明部の白さ(明るさ)を保ちながらモデリングするには、現実の印象より明るくデリケートに行なう必要が生じます。


















全体のコントラストを前後関係や奥行きに従って調整しながら、細部を描き込んでいきます。















「髭の男」 画用紙に鉛筆 (650×500)






週2回(5時間)の受講で約2ヶ月半かかって完成しました。

すでに若い世代の写実系画家として活躍しているN.kさんだけに、素晴らしい出来栄えの石膏デッサンになったと思います。

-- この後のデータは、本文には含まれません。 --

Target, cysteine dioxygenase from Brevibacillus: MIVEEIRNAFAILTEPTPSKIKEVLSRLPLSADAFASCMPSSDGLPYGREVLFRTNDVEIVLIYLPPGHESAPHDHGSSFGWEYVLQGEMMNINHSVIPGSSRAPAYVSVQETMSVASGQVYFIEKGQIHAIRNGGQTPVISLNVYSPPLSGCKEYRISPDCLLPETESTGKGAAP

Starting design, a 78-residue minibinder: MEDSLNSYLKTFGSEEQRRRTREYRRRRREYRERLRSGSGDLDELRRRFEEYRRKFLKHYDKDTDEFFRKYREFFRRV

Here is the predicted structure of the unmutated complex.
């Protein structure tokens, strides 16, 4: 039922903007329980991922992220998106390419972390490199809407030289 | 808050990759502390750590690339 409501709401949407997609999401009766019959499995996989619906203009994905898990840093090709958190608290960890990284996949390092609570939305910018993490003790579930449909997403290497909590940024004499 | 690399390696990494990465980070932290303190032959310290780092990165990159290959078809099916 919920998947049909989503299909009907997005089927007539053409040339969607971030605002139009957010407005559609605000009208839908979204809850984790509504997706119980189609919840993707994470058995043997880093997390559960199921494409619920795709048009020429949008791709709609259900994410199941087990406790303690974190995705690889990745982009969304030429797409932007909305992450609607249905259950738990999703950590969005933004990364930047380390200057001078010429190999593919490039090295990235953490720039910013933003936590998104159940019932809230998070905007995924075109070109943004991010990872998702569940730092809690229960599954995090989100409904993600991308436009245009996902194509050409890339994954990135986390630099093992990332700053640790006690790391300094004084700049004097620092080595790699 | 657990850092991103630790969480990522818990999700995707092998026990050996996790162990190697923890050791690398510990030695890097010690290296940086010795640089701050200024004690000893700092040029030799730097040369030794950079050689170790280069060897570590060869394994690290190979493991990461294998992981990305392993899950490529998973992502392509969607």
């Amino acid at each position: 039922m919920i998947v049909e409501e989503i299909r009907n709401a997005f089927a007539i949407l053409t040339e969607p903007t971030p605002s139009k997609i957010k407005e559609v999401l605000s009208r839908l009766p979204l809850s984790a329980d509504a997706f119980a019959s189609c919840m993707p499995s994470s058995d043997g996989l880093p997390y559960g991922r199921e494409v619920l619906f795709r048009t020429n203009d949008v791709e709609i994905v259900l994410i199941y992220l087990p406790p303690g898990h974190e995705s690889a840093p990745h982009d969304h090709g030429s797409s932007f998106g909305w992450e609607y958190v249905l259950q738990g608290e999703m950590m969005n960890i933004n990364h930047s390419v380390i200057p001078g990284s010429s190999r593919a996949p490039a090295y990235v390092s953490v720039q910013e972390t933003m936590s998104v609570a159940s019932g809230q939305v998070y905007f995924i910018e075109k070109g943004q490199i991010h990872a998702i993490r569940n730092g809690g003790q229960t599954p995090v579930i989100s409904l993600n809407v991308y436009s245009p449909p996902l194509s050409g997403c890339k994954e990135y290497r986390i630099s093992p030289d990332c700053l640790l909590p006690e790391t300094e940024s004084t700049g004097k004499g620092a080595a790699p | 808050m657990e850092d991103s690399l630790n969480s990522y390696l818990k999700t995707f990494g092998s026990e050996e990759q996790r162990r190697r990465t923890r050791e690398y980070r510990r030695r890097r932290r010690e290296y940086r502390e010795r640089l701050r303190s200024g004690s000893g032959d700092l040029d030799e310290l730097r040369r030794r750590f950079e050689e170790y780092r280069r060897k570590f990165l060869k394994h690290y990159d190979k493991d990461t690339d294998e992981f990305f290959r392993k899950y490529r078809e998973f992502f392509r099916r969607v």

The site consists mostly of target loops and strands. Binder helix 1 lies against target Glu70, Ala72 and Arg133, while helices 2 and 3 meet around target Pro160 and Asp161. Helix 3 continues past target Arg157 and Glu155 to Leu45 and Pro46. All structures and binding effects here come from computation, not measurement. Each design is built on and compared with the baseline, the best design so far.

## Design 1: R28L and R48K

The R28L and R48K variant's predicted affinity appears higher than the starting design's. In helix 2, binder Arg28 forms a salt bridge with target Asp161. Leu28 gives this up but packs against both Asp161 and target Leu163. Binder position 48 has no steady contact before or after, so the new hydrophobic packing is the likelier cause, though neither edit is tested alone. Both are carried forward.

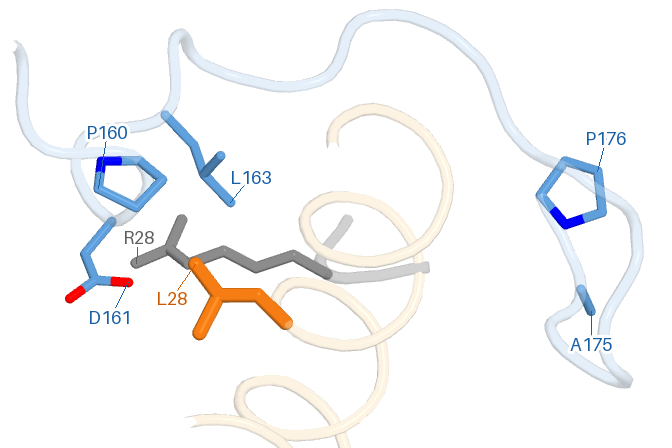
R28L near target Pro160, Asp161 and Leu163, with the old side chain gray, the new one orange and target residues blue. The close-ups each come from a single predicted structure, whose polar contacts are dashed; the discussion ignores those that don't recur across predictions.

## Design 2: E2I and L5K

まさに「究極の石膏デッサン」と言いたいところですが、若干首から肩にかけて落ちている髭の影が強過ぎます(特に輪郭)。結果として、顔や髭の美しいレリーフを目立たなくしています。

人口光線を使うと実際にこのように見えるのですが、絵の中では、「最も美しいところが、最も美しく見えるように」コントラストを微妙に調整しなければなりません。それが作者の表現となっていくのだと思います。




とは言え、これだけの石膏デッサンを目測で描くのは大変な技術です。自信を持ってこれからの制作に挑んでいって下さい。